Z jubilatami spotkali się przedstawiciele władz regionalnych i samorządowych, organizacji kombatanckich, młodzież.
„Podsumowanie waszej wielkiej pracy na rzecz niepodległości państwa polskiego, wasze świadectwo i obecność w tym miejscu, jest znakomitą lekcją patriotyzmu i wychowania obywatelskiego dla wszystkich nas, tu obecnych, w szczególności dla młodzieży. Cały czas się uczymy, jak należy postępować, żeby Niepodległa Niepodległą była przez kolejne 100 lat, i następne wieki” – powiedział wojewoda lubelski Przemysław Czarnek.
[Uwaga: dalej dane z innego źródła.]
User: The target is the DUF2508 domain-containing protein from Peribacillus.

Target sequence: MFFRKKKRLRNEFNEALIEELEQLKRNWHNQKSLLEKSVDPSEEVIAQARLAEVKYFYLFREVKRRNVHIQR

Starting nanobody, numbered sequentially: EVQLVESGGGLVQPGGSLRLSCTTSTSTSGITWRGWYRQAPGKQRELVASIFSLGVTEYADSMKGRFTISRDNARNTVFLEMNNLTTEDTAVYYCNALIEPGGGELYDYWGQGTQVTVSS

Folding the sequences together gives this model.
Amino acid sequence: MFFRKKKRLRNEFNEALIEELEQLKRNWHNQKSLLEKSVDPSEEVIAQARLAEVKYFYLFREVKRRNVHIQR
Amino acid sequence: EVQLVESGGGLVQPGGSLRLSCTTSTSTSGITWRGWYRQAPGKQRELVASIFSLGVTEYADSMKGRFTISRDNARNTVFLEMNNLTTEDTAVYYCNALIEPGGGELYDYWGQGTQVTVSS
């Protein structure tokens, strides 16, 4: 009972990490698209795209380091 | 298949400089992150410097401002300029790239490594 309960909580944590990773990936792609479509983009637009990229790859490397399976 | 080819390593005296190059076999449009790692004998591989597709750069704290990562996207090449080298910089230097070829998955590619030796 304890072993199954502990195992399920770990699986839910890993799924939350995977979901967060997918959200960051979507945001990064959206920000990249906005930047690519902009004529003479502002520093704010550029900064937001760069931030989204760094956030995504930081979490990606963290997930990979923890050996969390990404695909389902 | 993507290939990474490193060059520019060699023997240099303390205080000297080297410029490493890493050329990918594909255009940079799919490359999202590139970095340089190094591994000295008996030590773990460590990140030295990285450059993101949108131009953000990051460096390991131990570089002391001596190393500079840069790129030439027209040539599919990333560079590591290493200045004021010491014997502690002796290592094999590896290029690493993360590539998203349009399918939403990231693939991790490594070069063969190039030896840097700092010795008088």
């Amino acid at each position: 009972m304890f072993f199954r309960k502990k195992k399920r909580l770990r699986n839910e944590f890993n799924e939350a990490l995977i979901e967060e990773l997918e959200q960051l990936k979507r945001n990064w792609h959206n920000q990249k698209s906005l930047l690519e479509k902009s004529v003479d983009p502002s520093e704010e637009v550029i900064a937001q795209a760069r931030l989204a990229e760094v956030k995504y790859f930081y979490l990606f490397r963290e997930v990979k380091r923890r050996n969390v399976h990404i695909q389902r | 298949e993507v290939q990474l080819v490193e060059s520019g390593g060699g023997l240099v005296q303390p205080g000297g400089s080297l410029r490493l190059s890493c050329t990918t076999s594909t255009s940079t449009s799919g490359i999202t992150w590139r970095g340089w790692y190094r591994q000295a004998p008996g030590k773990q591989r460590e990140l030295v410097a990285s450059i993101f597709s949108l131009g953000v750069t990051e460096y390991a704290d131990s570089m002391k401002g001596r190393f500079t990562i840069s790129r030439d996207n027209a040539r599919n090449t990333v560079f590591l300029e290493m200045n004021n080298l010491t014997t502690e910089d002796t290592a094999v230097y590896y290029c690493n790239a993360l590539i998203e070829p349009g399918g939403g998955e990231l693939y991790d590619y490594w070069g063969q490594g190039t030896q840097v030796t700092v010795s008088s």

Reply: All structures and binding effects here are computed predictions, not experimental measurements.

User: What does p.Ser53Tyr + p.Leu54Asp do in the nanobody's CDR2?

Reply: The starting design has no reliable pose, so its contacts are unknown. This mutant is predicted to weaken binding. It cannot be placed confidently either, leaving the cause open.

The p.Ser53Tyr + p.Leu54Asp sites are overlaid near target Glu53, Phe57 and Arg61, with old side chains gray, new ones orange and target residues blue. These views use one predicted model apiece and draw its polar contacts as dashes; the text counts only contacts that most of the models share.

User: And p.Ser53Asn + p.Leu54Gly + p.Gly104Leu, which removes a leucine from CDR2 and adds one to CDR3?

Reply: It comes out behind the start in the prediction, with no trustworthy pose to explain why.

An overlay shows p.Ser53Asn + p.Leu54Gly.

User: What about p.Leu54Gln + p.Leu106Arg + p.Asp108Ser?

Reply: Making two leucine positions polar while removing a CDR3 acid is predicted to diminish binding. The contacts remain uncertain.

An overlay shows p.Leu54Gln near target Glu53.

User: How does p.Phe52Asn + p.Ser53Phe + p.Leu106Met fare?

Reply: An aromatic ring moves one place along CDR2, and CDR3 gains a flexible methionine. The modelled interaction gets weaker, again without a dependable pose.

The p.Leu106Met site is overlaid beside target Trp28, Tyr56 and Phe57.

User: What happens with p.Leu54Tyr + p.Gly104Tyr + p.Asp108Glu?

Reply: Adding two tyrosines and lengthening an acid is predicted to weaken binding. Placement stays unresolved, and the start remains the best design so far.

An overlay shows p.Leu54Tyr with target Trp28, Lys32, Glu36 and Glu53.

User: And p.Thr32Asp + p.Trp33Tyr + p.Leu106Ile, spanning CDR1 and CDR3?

„To, co panowie uczyniliście dla państwa polskiego i dla narodu polskiego, jest absolutnie nie do przecenienia” – dodał.
Wojewoda wręczył jubilatom okolicznościowe dyplomy.
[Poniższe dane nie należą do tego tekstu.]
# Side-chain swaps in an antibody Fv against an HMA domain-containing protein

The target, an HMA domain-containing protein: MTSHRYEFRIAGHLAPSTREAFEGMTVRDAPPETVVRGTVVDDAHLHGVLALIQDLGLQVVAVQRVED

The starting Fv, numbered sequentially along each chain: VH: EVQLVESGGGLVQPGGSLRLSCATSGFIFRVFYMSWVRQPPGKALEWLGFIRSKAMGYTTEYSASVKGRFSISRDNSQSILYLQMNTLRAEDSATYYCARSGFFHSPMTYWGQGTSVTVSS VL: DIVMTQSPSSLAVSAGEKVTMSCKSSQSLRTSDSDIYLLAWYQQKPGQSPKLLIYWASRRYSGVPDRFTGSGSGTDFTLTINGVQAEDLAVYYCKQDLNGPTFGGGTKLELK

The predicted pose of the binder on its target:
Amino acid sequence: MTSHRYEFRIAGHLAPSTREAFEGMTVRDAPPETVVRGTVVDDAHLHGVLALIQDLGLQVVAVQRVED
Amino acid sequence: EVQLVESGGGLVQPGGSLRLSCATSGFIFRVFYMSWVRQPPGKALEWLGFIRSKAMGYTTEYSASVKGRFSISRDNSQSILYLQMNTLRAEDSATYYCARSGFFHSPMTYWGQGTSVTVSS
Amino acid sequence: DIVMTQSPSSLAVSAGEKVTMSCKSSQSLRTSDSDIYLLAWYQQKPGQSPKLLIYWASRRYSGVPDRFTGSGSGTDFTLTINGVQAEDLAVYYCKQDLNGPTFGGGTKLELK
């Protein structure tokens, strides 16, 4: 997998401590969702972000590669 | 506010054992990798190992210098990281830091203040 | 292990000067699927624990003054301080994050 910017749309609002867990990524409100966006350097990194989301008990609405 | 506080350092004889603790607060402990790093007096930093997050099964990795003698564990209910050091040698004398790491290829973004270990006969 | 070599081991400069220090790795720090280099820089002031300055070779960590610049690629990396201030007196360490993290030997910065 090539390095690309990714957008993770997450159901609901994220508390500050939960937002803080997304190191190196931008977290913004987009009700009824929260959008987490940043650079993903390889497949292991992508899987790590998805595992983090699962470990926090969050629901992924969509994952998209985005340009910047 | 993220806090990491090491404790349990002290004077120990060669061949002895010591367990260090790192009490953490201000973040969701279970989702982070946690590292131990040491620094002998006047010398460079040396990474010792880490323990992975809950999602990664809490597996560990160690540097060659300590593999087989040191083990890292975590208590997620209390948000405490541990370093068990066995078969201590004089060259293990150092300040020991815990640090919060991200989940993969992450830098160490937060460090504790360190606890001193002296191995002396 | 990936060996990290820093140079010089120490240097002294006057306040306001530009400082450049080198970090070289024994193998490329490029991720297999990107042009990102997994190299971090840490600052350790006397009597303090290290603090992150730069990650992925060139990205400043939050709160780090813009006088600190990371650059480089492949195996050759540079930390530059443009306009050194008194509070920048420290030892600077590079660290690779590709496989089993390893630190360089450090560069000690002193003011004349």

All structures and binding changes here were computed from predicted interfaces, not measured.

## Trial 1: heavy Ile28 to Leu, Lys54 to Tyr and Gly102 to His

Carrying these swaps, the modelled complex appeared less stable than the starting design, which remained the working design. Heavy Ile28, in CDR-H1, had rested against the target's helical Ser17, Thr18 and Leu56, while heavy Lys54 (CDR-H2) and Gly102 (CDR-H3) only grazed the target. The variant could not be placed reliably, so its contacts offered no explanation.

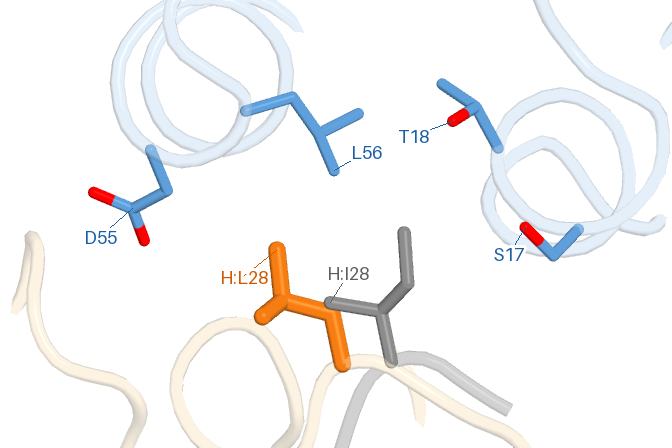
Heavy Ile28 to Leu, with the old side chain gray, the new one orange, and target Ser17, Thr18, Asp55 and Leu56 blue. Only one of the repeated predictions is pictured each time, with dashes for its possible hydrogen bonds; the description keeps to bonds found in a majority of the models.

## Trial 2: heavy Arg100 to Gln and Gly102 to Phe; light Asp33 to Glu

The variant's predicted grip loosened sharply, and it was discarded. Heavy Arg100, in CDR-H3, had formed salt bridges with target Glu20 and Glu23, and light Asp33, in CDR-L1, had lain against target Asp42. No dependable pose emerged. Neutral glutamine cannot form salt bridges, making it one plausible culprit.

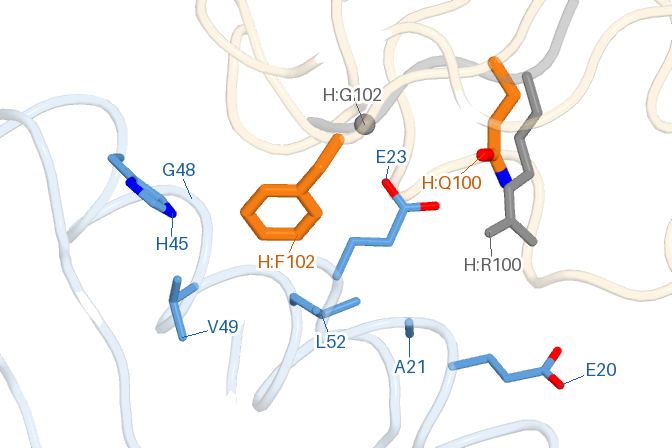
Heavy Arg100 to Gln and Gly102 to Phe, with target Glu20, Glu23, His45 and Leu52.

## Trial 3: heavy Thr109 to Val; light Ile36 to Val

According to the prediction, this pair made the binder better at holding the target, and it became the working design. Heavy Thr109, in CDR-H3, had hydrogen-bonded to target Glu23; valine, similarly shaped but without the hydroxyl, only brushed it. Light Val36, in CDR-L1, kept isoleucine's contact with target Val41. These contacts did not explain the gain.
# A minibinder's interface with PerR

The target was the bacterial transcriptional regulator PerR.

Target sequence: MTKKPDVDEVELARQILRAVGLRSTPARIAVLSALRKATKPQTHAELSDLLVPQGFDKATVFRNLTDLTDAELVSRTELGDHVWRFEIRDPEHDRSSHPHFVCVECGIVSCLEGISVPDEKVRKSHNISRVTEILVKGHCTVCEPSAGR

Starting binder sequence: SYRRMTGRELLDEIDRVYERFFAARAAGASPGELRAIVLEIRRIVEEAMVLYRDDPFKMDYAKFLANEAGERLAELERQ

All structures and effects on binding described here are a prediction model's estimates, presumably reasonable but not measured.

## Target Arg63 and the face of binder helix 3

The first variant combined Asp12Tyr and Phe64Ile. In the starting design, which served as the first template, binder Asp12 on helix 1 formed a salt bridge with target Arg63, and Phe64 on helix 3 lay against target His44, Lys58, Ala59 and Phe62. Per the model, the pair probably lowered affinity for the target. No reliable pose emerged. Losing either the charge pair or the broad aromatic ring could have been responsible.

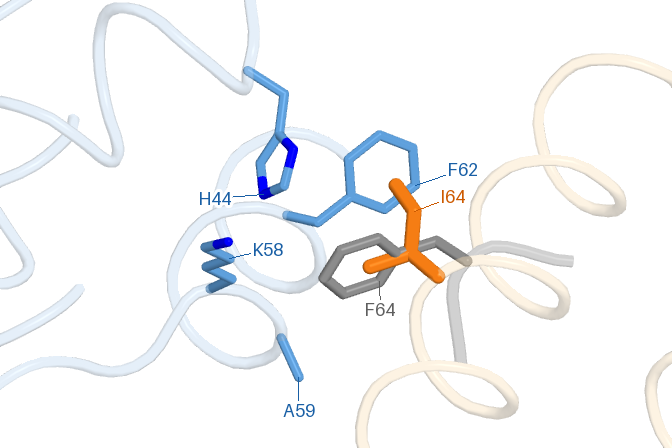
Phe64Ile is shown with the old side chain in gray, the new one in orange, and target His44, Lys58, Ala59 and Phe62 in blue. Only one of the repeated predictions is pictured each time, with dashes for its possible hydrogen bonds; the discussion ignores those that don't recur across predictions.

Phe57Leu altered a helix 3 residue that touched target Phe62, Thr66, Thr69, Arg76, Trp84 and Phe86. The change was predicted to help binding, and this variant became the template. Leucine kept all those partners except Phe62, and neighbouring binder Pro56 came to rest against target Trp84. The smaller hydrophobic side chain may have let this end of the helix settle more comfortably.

Listy z gratulacjami, podziękowaniami i życzeniami nadesłali im minister obrony narodowej Mariusz Błaszczak oraz szef Urzędu ds. Kombatantów i Osób Represjonowanych Jan Józef Kasprzyk.
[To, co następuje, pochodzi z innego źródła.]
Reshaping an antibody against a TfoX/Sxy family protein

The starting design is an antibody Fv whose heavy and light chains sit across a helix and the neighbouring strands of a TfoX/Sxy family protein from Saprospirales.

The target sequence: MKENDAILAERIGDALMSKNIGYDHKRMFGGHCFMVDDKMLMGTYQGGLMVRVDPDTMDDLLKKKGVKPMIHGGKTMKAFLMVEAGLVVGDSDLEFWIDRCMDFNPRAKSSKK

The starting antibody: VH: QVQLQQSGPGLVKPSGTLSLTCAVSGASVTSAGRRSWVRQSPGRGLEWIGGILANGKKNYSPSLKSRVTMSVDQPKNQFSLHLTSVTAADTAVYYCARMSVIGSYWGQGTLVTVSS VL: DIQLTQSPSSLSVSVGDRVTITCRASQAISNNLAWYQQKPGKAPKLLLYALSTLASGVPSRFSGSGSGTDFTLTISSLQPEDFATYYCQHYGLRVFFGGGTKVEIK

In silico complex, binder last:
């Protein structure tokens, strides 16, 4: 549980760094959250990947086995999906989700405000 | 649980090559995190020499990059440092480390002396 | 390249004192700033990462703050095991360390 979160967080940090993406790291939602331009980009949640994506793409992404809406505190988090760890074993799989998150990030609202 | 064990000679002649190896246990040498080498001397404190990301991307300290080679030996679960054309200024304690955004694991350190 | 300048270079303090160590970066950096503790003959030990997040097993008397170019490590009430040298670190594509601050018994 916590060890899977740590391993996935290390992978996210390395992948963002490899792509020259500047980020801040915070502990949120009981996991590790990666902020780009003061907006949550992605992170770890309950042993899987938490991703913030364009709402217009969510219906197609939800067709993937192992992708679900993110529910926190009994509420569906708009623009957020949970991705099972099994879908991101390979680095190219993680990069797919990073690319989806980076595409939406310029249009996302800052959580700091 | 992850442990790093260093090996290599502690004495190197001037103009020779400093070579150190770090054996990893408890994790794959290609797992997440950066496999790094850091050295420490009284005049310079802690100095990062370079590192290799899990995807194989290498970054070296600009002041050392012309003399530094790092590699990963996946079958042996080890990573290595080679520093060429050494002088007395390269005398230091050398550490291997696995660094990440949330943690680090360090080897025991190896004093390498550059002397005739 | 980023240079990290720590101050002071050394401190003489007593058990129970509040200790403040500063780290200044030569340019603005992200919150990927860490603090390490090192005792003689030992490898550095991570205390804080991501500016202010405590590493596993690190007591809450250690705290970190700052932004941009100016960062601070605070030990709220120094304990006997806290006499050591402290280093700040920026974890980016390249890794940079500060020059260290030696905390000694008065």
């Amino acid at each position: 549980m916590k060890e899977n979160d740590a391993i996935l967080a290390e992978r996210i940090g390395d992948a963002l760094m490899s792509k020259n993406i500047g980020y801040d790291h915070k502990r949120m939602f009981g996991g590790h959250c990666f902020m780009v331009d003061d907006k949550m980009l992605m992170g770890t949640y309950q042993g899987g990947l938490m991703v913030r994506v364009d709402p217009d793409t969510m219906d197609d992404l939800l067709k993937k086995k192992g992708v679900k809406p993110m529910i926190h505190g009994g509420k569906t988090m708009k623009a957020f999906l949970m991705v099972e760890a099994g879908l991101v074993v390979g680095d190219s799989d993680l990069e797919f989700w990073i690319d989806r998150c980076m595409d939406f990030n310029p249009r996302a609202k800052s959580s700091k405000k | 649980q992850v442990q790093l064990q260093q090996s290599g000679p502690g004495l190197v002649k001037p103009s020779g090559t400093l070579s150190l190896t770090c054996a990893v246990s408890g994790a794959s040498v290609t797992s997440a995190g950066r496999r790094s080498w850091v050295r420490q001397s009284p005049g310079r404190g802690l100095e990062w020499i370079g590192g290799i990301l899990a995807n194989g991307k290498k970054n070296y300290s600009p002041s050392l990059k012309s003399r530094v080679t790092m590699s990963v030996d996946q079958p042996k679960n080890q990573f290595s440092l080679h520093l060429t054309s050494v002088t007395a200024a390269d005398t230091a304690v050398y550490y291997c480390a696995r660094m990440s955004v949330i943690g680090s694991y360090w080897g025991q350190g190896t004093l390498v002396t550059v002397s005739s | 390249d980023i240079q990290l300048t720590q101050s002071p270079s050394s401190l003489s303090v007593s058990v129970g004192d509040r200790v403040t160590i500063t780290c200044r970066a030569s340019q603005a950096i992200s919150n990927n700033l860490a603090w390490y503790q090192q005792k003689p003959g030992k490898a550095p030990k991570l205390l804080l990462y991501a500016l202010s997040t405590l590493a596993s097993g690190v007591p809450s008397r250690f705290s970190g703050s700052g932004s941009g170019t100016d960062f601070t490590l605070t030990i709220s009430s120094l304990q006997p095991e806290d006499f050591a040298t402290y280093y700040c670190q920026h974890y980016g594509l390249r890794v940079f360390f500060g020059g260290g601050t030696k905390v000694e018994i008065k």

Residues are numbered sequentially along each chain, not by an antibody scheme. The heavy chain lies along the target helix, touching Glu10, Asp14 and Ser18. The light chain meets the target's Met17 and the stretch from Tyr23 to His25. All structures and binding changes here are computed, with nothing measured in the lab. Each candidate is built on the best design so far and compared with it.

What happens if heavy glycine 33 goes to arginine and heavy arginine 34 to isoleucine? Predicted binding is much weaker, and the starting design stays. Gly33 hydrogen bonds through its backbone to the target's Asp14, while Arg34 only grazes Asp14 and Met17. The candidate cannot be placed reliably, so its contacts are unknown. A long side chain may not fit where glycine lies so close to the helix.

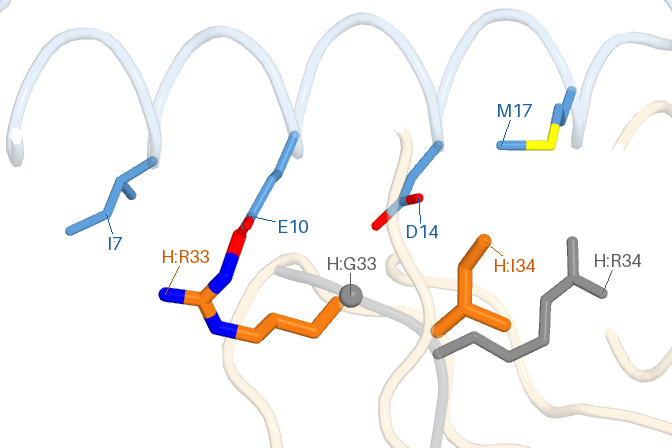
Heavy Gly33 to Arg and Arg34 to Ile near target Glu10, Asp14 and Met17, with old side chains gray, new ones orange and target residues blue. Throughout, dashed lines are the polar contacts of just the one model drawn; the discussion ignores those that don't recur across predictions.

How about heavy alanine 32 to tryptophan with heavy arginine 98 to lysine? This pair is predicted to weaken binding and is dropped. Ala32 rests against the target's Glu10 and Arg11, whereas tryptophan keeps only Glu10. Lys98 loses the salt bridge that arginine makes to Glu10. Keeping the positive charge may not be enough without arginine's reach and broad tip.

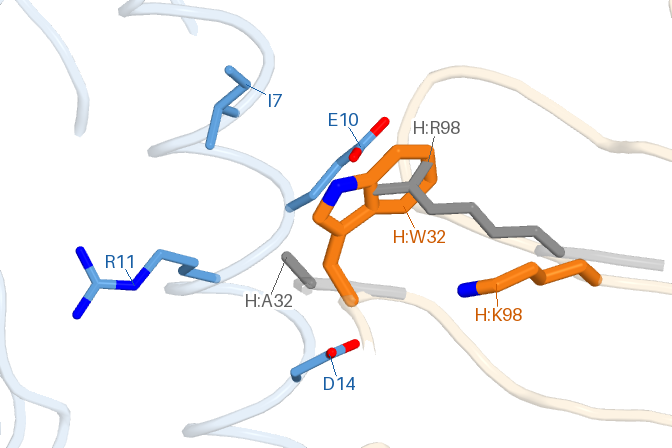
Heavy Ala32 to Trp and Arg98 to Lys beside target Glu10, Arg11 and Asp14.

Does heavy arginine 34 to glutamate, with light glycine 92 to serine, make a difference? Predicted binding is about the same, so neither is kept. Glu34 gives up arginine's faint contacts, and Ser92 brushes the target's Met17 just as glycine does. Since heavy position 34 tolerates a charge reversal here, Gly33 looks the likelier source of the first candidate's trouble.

Marian Pawełczak powiedział dziennikarzom, że cieszy się, kiedy widzi wolną, rozwijającą się Polskę. „Dziś widać, że wysiłek nasz i ofiary były potrzebne. Zginęło moich trzech młodszych braci, dwóch w walce, a trzeci tak został zaszczuty, że sam sobie odebrał życie. Ja byłem najstarszy, chciałem ich chronić, ale nie dało rady” - powiedział.
„Przypominam sobie słowa +Zapory+: czy będzie kiedyś taki czas, że przestaną nas nazywać bandytami. On nie dożył, my doczekaliśmy, choć niewielu już zostało z naszego środowiska” – dodał Pawełczak.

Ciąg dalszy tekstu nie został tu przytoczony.